Em relação às bolsas de sangue, o tratamento dado a elas é adequado. O diretor explica que como o serviço não é terceirizado, eles recebem bolsas de sangue direto do Hemocentro de Mato Grosso e do Pronto Socorro. “Nós não temos obrigação de unidade transfusional no hospital. Os hemoderivados são buscados na hora, e transportados nestas caixas de isopor – que são adequadas”, explica.
Ainda segundo Huark, não há falta de plantonista no hospital. “Nós temos um médico plantonista, mais um anestesista em plantão presencial e todas as equipes cirúrgicas, por força de contrato, uma vez acionadas, em 15 minutos devem mandar alguém para o hospital. É bom lembrar que somos um hospital de atendimento eletivo, e não um hospital de urgência e emergência”, expõe.
A enfermeira ainda denuncia a falta de demanda sobre um lugar de repouso que lá não existe. “Nenhum dos hospitais de ponta no Brasil tem esse lugar de repouso dos enfermeiros. A lei manda, em um plantão de 12h, ter duas horas de descanso, não para dormir. Apesar disso, nós temos um local de descanso, que não é definitivo, por entendermos que alguns profissionais trabalham em regime de escala e merecem um local para descanso, mas não é obrigatório”.
No Hospital São Benedito já foram realizadas 1900 cirurgias, em sete meses de funcionamento. A média do custeio mensal da unidade é de R$ 3,2 milhões. Que pode vir a aumentar, já que o primeiro andar – destinado a cirurgias cardíacas, deve ser inaugurado no mês de abril.
UMA LUZ NO FIM DO TÚNEL
Considerada a obra mais importante dos últimos 30 anos para a saúde de Cuiabá e do Estado, o novo Pronto Socorro de Cuiabá está em fase de construção. A unidade promete desafogar o atendimento da saúde pública. Para isso, contará com três grandes setores, 315 leitos, sendo 40 para Unidades de Terapia Intensiva (UTI), um Centro de Diagnósticos e um Centro Ambulatorial.
Enquanto a nova estrutura não vem, uma das medidas para redução da superlotação é a reforma do 3° andar do Hospital e Pronto-Socorro Municipal, fechado desde 2011. Com início em março de 2014, e com diversos atrasos, a previsão de inauguração é que seja em abril deste ano. O andar abrigará a Ala Pediátrica do hospital, com 10 leitos de UTI e 23 leitos de enfermaria.
OUTRO LADO
A Coordenadoria Administrativa do Pronto Socorro, por meio da assessoria de comunicação da Prefeitura de Cuiabá encaminhou nota esclarecendo os problemas apontados pelos médicos e pacientes e comprovadas pela reportagem do Circuito Mato Grosso.
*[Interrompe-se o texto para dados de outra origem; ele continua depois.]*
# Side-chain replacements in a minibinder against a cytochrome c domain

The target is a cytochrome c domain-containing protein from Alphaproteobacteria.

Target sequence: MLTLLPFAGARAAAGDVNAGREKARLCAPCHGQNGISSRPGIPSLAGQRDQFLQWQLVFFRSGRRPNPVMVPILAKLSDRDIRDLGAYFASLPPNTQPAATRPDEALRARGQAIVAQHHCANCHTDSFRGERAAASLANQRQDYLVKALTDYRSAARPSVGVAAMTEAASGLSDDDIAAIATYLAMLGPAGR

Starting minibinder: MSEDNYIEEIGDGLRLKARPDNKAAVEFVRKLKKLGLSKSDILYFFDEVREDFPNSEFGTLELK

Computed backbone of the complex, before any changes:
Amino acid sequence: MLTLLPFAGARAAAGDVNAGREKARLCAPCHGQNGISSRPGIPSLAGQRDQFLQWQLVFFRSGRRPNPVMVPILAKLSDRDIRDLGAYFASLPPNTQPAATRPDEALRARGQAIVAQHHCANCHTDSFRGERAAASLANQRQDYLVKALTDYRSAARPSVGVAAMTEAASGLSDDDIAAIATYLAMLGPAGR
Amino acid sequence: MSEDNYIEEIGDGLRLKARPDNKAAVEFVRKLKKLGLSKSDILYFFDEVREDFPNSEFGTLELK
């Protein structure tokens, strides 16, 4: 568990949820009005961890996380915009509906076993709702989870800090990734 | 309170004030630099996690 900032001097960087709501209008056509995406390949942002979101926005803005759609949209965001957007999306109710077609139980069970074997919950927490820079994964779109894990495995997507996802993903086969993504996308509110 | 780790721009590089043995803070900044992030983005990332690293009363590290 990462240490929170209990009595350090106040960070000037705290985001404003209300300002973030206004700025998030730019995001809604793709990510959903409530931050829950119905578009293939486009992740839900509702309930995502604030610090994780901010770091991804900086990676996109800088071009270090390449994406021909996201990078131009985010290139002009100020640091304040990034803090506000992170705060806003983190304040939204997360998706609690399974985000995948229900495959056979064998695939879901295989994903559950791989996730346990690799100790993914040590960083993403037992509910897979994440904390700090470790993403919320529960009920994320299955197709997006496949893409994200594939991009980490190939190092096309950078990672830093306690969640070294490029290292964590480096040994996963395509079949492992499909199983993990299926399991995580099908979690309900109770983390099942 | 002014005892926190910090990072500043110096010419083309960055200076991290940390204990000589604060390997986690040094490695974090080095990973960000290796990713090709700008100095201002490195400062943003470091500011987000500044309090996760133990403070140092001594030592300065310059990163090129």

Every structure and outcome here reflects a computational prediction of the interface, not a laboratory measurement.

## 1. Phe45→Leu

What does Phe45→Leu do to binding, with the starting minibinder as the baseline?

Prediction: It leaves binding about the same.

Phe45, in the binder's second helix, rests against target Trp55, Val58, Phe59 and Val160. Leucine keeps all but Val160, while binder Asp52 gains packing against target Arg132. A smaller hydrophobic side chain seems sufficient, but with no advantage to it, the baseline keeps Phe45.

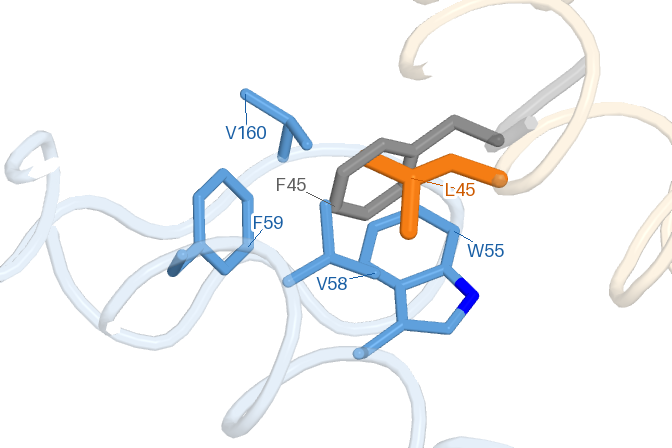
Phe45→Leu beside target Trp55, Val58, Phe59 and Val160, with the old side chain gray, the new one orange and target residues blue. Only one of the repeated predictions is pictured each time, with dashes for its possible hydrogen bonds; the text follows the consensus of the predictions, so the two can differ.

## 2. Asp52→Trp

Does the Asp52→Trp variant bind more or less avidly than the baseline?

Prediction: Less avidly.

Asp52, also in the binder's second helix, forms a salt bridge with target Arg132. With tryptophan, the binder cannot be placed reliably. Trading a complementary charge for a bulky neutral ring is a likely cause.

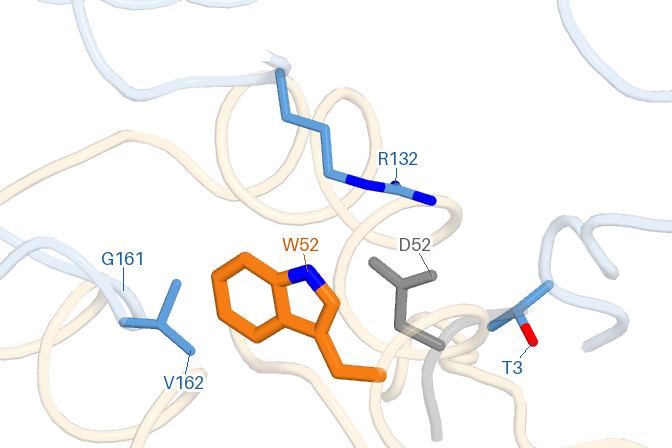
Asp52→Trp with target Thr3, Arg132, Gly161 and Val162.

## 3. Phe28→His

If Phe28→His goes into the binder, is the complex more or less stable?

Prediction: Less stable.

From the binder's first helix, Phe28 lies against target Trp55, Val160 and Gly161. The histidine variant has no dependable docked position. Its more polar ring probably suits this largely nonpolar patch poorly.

Segundo a coordenadoria, a unidade possui um total de 271 leitos de ortopedia, Clínica cirúrgica, UTI, Infectologia, Sala Amarela Infantil, Sala Verde Infantil, Clínica Médica, CTQ, Sutura, Sala Vermelha e Leitos Extras. Dado que diverge do passado pelo médico, que consta 212.
Ainda foi esclarecido que a atual gestão do município, encabeçada pelo secretário de saúde do município, Ary Soares, e do Pronto-socorro “tem consciência de que para prestar assistência de qualidade é necessário o quadro completo de funcionários para atender a demanda. No momento, a administração da unidade aguarda o chamamento de aprovados no concursos público. Devido à alta demanda e superlotação constante do HPSMC, uma unidade porta aberta, que atende a todos, os acompanhantes auxiliam na realização de cuidados básicos, porém, cuidados complexos são restritos à equipe de saúde (médicos, enfermeiros, técnicos de enfermagem). Não há nenhum registro de reclamações por parte de acompanhantes, nesse sentido”.
E acrescenta que a estrutura de urgência e emergência do HPSMC passará em breve por reformas.